A TEORIA DAS COISAS SIMPLES

Vi uma senhora, num dia que não recordo, no centro de Recife, vendendo espetinhos. Fiquei observando, encantado, o jeito de trabalhar dela. Tudo era impecável, higiênico, honesto até os ossos. Os espetinhos, cordados exatamente do mesmo jeitinho. O refrigerantes, limpos, brilhando num isopor branco como o sorriso dela quando entregava a comida ao cliente; e era engraçado que ela mal olhava o dinheiro: ficava espiando o gesto de aprovação do comprador, e estava claro que ele gostava de dar alegria mais que de ganhar sua graninha sagrada – salve o fruto do trabalho, amém.

Que diferença haverá entre um escultor, um pedreiro, um poeta, um pintor, um músico e a senhorinha simpática que vende pequenas alegrias às pessoas?
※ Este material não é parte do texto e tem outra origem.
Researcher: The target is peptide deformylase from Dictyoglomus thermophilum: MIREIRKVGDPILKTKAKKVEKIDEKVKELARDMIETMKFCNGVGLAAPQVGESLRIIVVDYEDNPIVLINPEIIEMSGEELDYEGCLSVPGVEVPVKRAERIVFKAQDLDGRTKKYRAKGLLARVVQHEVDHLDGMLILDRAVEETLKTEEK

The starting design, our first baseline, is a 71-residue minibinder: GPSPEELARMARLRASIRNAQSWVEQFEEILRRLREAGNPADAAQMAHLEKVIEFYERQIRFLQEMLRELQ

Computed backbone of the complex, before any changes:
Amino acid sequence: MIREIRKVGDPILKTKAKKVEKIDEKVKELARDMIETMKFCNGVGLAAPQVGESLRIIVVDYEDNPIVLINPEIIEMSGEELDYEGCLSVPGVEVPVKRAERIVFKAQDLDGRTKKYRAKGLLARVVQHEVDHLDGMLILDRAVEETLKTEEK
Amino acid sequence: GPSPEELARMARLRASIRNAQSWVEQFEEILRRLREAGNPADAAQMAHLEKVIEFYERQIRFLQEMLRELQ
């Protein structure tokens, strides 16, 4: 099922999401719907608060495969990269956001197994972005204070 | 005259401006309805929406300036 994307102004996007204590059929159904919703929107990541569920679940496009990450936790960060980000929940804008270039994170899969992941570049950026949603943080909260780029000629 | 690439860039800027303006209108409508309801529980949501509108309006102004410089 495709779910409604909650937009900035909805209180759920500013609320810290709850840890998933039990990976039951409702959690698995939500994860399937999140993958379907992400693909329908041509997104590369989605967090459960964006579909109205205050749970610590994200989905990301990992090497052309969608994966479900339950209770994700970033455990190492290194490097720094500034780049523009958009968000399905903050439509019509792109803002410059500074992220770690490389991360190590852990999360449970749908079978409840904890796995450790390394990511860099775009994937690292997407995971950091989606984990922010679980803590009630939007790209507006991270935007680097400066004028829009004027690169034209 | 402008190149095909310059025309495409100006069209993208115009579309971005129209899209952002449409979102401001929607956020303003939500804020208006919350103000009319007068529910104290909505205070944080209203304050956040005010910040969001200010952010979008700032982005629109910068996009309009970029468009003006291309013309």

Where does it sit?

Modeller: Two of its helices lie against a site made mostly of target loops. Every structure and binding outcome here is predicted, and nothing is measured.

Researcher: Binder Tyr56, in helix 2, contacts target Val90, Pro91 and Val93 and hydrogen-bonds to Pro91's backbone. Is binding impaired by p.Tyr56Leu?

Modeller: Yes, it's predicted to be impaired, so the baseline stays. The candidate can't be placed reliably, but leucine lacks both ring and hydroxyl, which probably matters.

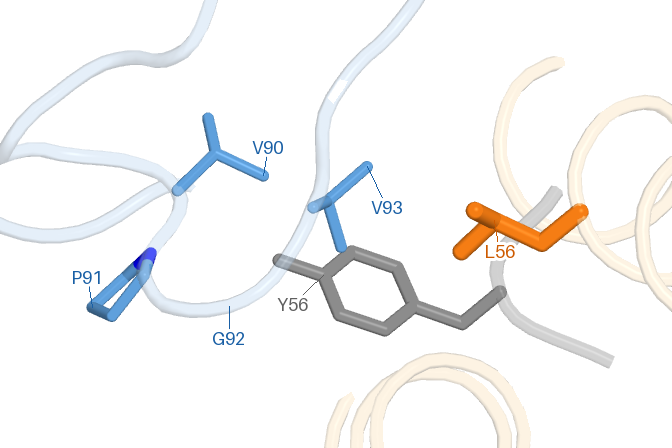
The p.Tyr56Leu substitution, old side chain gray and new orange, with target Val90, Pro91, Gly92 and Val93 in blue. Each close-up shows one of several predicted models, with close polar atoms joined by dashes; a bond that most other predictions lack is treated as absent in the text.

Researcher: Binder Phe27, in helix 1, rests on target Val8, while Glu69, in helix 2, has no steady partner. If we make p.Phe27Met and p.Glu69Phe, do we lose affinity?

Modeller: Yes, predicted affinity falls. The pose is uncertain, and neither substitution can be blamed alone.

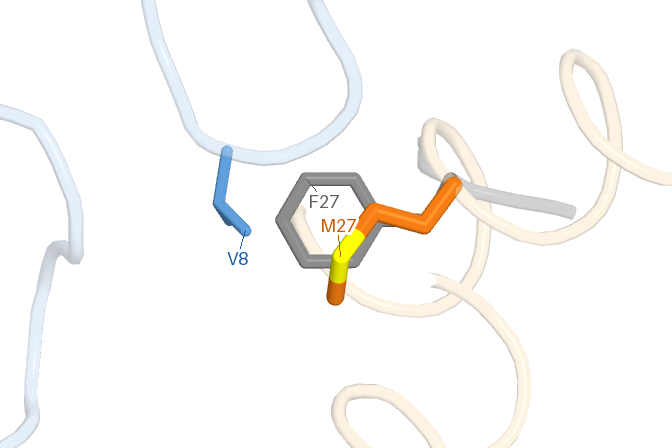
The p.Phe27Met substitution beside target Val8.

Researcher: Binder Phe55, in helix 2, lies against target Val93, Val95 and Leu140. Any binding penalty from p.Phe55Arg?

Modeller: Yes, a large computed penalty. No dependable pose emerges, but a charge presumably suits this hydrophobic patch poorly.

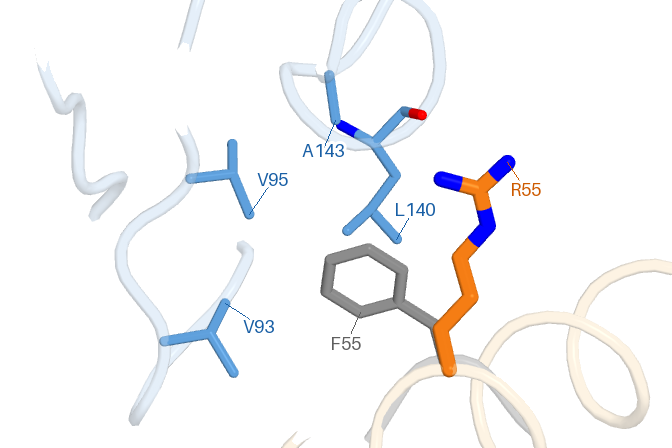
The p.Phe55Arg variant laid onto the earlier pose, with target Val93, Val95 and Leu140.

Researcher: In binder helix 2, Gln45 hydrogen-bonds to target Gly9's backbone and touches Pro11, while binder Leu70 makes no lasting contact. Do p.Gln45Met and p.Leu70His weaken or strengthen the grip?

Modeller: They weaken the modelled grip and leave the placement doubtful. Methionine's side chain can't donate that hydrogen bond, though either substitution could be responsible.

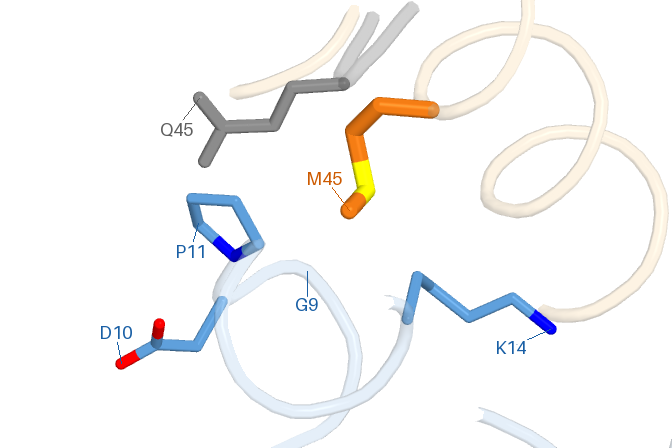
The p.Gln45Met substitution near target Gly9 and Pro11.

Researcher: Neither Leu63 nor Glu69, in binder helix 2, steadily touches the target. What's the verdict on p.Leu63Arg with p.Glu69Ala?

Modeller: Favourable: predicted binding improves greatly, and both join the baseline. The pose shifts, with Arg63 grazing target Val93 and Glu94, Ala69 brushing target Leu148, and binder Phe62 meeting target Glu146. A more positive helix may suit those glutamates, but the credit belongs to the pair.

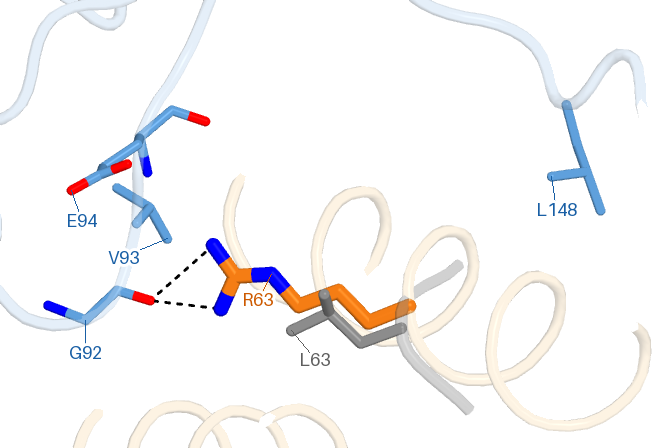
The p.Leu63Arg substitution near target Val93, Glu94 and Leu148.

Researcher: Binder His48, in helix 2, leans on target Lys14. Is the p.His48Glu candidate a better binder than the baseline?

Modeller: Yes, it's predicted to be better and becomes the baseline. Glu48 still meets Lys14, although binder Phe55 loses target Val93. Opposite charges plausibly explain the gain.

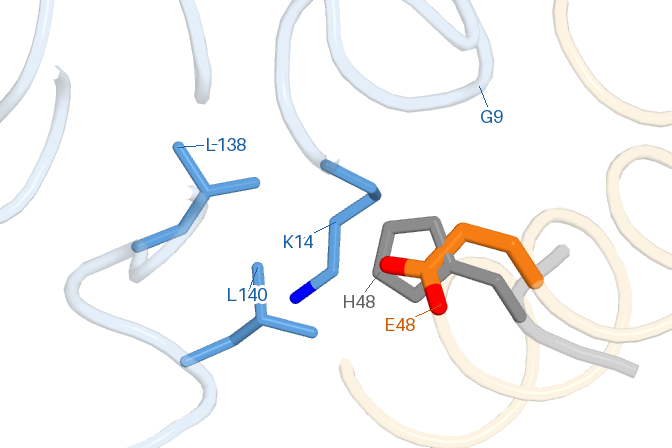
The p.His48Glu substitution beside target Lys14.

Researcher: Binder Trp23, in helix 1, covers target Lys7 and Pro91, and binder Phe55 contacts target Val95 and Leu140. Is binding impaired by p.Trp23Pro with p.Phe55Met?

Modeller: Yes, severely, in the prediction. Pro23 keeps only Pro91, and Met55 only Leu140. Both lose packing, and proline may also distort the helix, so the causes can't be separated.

Nenhuma, se nossos olhos forem simples; e se nossos olhos forem simples, verão que a perfeição, a profundidade, a extrema religiosidade não estão apenas em pintar um teto de capela, compor uma sinfonia ou escrever um clássico. Nada disso. A obra, porque não tem carne, é uma ilusão. A fama, porque só existe nos outros, é outra ilusão. Vale só o ser humano, bicho desencontrado que teima e livrar-se da beleza; mas há desses bichos que, feito a senhorinha da barraca, quanto mais beleza atiram pelas mãos fora, mais bonitos ficam.